El hipotiroidismo congénito (HC) es una enfermedad prevalente que afecta una proporción de 1:2,181 recién nacidos en la provincia de Córdoba. La disgenesia tiroidea es responsable del 60% de los casos mientras que el 40 % presenta alteraciones en la biosíntesis o acción de las hormonas tiroideas.
El yodo es un componente esencial de las hormonas tiroideas. Dichas hormonas son importantes reguladores del metabolismo intermedio, siendo fundamentales para el desarrollo del sistema nervioso central del recién nacido. El programa de pesquisa neonatal de HC permite su rápido diagnóstico y la instauración de un tratamiento precoz evitando un daño neurológico irreversible.
Defectos en el transporte de yoduro (ITD) es un desorden autosómico recesivo poco común causante de HC debido a la incapacidad de la célula tiroidea de acumular yoduro, postulado primer paso en la biosíntesis de las hormonas tiroideas. El simportador de sodio/yoduro (NIS) es una glicoproteína integral de membrana altamente especializada en la catálisis del transporte activo de yoduro hacia el interior celular. Hasta el momento han sido caracterizadas 12 mutaciones en NIS como causa de ITD.
El objetivo del presente trabajo ha sido analizar la presencia de mutaciones en el gen de NIS en pacientes con hipotiroidismo congénito sospechados de presentar ITD.
Se estudiaron seis pacientes con HC no relacionados detectados por pesquisa neonatal. Se utilizó como criterio de inclusión valores séricos de TSH elevada y T4 disminuida, presencia ecográfica de glándula tiroidea y centellograma tiroideo (captación de 99mTcO4-) negativo o claramente dismunuído al momento de la confirmación diagnóstica. En base al criterio empleado se establecieron, un grupo con captación de 99mTcO4- menor al 1% (no captante, n=2) y un segundo grupo con valores de 1-10% (hipocaptante, n=4).
El ADN genómico fue extraído de células mononucleadas de sangre periférica, y se evaluó mediante amplificación por PCR y posterior secuenciamiento, los 15 exones que constituyen el gen de NIS, incluyendo las regiones no traducidas y uniones intrón/exón.
Se determinó la presencia de una nueva transición homocigota C-T en un paciente hipocaptante ubicada dentro de la región 5’ no traducible (5’UTR) ubicada en el exón 1, posición -54 (-54C→T). Además, se detectaron dos nuevos polimorfismos homocigotas en sendos pacientes hipocaptantes dentro de la región codante (exón 11, posición +1,673 y exón 13, posición +1,973).
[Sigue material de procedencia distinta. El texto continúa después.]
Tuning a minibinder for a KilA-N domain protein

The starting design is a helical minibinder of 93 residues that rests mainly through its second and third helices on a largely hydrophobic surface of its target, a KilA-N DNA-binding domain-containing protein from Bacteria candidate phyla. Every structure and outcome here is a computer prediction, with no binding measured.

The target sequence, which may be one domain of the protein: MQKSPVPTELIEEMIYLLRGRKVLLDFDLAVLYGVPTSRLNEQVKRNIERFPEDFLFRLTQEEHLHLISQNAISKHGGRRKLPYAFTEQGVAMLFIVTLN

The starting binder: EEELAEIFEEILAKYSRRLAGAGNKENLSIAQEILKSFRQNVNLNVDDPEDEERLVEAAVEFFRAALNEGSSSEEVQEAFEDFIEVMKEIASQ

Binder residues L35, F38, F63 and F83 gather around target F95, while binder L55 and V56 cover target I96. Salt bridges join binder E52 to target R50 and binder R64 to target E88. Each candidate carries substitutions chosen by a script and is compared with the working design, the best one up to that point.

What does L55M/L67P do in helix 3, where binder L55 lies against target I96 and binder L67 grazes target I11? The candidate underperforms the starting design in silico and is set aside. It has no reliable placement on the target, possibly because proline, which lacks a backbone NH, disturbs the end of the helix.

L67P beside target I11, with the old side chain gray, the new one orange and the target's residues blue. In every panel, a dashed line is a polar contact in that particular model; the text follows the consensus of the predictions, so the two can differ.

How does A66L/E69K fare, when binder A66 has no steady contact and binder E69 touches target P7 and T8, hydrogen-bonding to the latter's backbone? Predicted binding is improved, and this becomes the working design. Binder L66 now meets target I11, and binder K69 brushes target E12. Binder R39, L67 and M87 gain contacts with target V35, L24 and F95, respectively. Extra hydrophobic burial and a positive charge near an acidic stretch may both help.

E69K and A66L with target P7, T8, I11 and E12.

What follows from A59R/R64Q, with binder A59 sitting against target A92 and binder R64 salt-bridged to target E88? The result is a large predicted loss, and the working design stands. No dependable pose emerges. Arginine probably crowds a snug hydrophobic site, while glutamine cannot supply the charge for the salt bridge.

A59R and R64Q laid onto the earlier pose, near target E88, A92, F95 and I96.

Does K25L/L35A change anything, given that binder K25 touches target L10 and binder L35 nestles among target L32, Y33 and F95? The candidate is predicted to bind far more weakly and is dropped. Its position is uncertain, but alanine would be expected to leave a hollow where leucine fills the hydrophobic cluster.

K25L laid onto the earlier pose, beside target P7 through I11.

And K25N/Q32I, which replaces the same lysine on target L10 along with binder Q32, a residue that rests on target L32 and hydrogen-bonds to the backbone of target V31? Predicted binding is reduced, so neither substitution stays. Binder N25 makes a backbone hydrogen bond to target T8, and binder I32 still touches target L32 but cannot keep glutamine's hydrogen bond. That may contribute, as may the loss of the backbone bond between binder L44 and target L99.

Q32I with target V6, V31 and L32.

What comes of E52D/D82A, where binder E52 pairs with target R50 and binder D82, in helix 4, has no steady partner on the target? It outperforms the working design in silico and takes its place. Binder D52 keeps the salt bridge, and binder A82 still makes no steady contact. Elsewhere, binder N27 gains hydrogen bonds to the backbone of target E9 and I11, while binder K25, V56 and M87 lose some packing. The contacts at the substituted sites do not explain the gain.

Con el fin de entender las bases moleculares de la mutación descubierta se la evaluó a nivel funcional. Se construyeron vectores de expresión conteniendo la secuencia humana codificante de NIS salvaje (WT) y mutante (-54C→T), que fueron transfectadas de forma estable en la línea celular Cos-7. Notablemente, las células transfectadas con la secuencia de NIS mutada solamente concentraron 5-10% del nivel de yoduro acumulado por WT (captación de 125yoduro), sugiriendo que la mutación podría ser la causa directa de ITD. El análisis de la expresión proteica de NIS tanto en la membrana plasmática como el nivel total se observaron significativamente disminuidos en células conteniendo la mutante, mientras que las WT mostraron una abundante expresión total y adecuadamente localizada en la membrana plasmática. Sorprendentemente, los niveles de ARNm de NIS evaluados por RT/PCR en tiempo real fueron similares en las líneas celulares expresando la versión WT o -54C→T.
Estos resultados plantearon la posibilidad de que la mutación ejerza una deficiencia de la traducción. Puesto que la secuencia 5'UTR tiene un papel muy importante en la estabilidad del ARNm y eficiencia de traducción, analizamos el ARNm de NIS en el perfil polisomal aislado de nuestro sistema de células Cos-7 estables. Compatible con una traducción activa, el ARNm de NIS WT se asoció con la fracción polisomal, mientras que el proveniente de la mutante se observó significativamente reducida en polisomas, consistente con una tasa de traducción y expresión proteica reducida.
En conclusión, hemos descripto una nueva mutación en el gen de NIS (-54C → T) como posible causa de HC. La evaluación funcional del mecanismo molecular responsable de la alteración en la capacidad de concentrar yoduro indicaría que la mutación afecta la iniciación de la traducción, reduciendo dramáticamente la síntesis proteica de NIS. Además, nuestros resultados confirman la factibilidad de que alteraciones en proteínas relacionadas al plegamiento y tráfico de NIS a la membrana plasmática podrían contribuir potencialmente como causa de HC.